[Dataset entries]
★ ★ ★
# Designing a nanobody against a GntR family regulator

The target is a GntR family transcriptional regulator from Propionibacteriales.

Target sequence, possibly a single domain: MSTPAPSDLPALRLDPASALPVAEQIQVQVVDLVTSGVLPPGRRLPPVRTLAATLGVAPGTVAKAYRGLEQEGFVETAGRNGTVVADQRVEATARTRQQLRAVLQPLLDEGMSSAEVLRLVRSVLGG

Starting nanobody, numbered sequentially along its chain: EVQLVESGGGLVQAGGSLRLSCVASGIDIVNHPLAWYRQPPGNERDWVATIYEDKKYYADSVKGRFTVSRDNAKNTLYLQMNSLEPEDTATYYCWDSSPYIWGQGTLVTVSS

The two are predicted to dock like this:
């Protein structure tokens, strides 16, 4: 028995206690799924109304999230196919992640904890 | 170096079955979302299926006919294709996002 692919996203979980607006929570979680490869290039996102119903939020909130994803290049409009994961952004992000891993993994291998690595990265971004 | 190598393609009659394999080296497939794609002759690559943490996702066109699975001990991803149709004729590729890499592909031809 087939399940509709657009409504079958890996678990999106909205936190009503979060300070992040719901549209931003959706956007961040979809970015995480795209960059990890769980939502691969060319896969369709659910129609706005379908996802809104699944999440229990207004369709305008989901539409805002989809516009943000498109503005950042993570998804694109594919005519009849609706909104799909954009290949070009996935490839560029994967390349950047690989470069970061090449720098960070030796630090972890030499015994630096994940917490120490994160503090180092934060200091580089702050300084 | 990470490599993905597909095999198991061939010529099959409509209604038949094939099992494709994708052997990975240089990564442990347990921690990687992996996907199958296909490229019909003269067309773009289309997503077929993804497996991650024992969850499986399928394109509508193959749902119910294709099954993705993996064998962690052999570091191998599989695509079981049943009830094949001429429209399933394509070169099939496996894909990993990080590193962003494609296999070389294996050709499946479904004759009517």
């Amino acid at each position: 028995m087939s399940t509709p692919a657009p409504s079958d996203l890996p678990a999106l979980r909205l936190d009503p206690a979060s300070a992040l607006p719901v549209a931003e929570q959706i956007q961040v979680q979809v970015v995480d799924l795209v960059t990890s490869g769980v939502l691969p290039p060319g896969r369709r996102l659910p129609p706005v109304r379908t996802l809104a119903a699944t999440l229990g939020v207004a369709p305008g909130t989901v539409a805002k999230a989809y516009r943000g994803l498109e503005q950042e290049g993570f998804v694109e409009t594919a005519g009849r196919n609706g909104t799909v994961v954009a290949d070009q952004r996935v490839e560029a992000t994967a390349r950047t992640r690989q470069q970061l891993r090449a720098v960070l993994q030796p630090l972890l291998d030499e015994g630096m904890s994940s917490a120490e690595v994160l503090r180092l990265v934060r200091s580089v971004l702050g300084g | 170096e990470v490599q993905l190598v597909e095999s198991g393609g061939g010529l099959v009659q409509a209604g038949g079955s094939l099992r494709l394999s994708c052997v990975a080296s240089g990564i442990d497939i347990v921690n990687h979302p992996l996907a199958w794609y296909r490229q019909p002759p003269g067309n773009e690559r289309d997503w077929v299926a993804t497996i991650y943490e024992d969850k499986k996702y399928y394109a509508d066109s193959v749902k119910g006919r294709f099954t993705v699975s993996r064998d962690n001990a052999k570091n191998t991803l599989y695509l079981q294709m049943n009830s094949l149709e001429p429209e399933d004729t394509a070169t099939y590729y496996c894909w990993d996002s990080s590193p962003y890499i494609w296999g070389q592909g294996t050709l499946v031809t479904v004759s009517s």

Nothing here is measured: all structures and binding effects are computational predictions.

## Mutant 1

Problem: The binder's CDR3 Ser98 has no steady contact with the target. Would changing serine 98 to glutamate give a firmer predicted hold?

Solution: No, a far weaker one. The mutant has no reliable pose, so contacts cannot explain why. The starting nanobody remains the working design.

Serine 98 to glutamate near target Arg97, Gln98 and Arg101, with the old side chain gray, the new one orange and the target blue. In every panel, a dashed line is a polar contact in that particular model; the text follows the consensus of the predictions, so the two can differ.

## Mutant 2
★ ★ ★
**DIRECTIONS**
From the data above, output exactly the lines between the one containing "The target is" and the one containing "The two are", counting both of them.

**ANSWER BOX**
The target is a GntR family transcriptional regulator from Propionibacteriales.

Target sequence, possibly a single domain: MSTPAPSDLPALRLDPASALPVAEQIQVQVVDLVTSGVLPPGRRLPPVRTLAATLGVAPGTVAKAYRGLEQEGFVETAGRNGTVVADQRVEATARTRQQLRAVLQPLLDEGMSSAEVLRLVRSVLGG

Starting nanobody, numbered sequentially along its chain: EVQLVESGGGLVQAGGSLRLSCVASGIDIVNHPLAWYRQPPGNERDWVATIYEDKKYYADSVKGRFTVSRDNAKNTLYLQMNSLEPEDTATYYCWDSSPYIWGQGTLVTVSS

The two are predicted to dock like this:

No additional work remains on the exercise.